Он соблюдал все посты, великие и малые, говел по средам и пятницам, исповедовался в неиссякаемых духовных грехах отцу-настоятелю N-ского храма в К-ках – но при этом любил выпить водки по поводу и без, называл жену дурой и часто бивал, да так сильно, что порой Прасковье Федоровне, его супруге, приходилось брать больничный на неделю-другую: иногда после мужниных «епитимий» она просто не могла ходить.

Из-за тяжелой руки Егорова детей у них не было. В первый же год супружеской жизни подвыпивший Дмитрий Сергеевич избил беременную жену. У нее случился выкидыш с обильным кровотечением, который привел к бесплодию. Супруг каялся в совершённом своему духовнику, молодому попу, только что назначенному после N-ской семинарии в N-ский приход, отцу Анатолию. Тот наложил на Егорова полугодовую епитимью в виде ежедневных двухчасовых молитв на коленях перед образом Почаевской Божьей матери, и на этом грех перед Богом был ему «прощен».

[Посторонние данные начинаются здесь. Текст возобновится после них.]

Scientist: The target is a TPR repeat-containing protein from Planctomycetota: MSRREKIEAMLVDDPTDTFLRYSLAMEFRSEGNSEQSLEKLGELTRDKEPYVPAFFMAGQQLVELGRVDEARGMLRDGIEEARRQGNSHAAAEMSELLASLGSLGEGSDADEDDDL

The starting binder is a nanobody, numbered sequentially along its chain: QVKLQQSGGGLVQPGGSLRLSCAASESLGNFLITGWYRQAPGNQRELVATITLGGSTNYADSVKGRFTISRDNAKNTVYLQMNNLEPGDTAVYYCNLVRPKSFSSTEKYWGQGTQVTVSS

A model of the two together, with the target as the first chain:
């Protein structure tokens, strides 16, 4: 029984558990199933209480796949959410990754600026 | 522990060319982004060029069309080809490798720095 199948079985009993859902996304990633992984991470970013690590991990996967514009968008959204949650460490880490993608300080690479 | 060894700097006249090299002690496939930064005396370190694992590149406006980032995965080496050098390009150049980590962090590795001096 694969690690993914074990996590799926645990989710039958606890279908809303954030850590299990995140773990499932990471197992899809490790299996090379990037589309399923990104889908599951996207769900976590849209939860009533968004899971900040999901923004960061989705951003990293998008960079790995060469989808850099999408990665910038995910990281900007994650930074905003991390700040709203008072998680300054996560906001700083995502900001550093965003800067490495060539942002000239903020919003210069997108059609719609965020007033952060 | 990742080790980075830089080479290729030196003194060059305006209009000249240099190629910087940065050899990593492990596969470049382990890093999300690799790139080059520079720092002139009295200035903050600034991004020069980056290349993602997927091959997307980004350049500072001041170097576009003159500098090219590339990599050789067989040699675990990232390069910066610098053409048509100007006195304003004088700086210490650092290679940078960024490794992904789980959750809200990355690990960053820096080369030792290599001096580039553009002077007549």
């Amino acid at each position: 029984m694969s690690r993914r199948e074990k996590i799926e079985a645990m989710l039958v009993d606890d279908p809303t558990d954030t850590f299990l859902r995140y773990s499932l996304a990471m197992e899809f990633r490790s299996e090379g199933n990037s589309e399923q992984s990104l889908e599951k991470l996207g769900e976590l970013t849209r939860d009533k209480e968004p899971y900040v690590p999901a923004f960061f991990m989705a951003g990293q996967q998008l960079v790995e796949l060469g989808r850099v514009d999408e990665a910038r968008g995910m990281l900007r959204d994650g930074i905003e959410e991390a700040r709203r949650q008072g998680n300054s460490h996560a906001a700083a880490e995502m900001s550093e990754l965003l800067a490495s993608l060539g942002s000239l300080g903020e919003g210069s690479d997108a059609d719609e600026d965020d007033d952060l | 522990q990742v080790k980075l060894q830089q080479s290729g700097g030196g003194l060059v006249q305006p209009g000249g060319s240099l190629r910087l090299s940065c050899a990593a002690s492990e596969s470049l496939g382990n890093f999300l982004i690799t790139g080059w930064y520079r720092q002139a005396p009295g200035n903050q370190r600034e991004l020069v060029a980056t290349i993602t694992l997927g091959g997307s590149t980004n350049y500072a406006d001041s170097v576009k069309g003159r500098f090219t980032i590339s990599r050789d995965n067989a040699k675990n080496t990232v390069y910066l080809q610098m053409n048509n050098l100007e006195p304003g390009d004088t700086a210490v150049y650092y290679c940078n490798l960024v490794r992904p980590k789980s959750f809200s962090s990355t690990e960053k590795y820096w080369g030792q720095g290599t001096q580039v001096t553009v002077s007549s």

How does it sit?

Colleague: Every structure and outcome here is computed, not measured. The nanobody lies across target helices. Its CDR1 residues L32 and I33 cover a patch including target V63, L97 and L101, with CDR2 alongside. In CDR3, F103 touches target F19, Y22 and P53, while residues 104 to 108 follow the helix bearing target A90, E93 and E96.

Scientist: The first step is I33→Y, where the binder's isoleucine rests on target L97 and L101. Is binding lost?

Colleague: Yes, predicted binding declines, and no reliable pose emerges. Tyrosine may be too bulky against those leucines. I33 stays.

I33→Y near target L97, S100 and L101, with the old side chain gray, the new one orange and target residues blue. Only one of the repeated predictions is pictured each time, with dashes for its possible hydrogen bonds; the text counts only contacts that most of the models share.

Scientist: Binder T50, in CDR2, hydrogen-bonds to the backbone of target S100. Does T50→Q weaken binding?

Егоров снова начал пить, как и раньше, жену снова называл дурой и попрекал, что по ее вине их семья бездетна. Всегда молчаливая и внешне бесстрастная Прасковья, работавшая уборщицей в школе на две ставки, покорно сносила побои и упреки мужа. В этом она видела свое женское предназначение: во всем потакать мужу, ведь он глава семьи, кормилец и ее заступник перед Богом и людьми.

Только один раз, на майские праздники, накануне Пасхи, когда муж ее особенно сильно избил, Прасковья пожаловалась на Егорова своему духовнику, всё тому же отцу Анатолию.

Отец Анатолий выслушал ее не без интереса, но неожиданно осудил ее поведение как греховное, мол, нельзя ябедничать на супруга, и не допустил Прасковью к пасхальному причастию. Та проплакала всю ночь, горько переживая обидную несправедливость. Наутро успокоилась, а во время утренней молитвы на нее снизошло внутреннее озарение. Прасковья поняла, что ее страдания очищают не только ее саму, но и весь окружающий мир, что она просто обязана ни в чем не перечить мужу и смиренно принимать и исполнять все его причуды. Курица не птица, баба не человек, она лишь мужнина собственность, его раба навеки, призванная в этом мире смирением спасти его душу, а через это заодно и свою.

По утрам, когда муж уходил на работу, она отмаливала свои и его грехи, в то время как Дмитрий Сергеевич, отчаянно матерясь, решал с приятелями проблему утреннего похмелья и распределения нарядов на своем участке вместе с главным инженером ДЭЗа.

Так было и сегодня, с той лишь разницей, что еще с вечера главный инженер велел Дмитрию Сергеевичу с утра, до начала утренней планерки, заглянуть в подвал дома №66, корпус 6, и проверить, открыты ли вентили горячей воды. Жители дома уже несколько дней жаловались, что у них в кранах не хватает напора.

Отомкнув ключом низкую, обитую мятым железом дверь подвала, Егоров вначале не заметил ничего необычного. Повернул заглушки, которые почему-то были наполовину закрыты, и только на обратном пути, пробираясь между хитросплетениями труб и жестяных коробов воздуховодов, увидел, что на полу смутно белеет неясный силуэт голого человеческого тела.

Подойдя поближе к телу – из тревоги, что в подвал пробрались бродяги, устроили ночлежку и сейчас он наверняка застукает одного из них, – Егоров к своему ужасу обнаружил нечто прямо противоположное: обезглавленное женское тело. Оно лежало на полу, широко раскинув руки и ноги, черной дырой зиял вспоротый живот, а вокруг валялись куски то ли кишок, то ли внутренностей.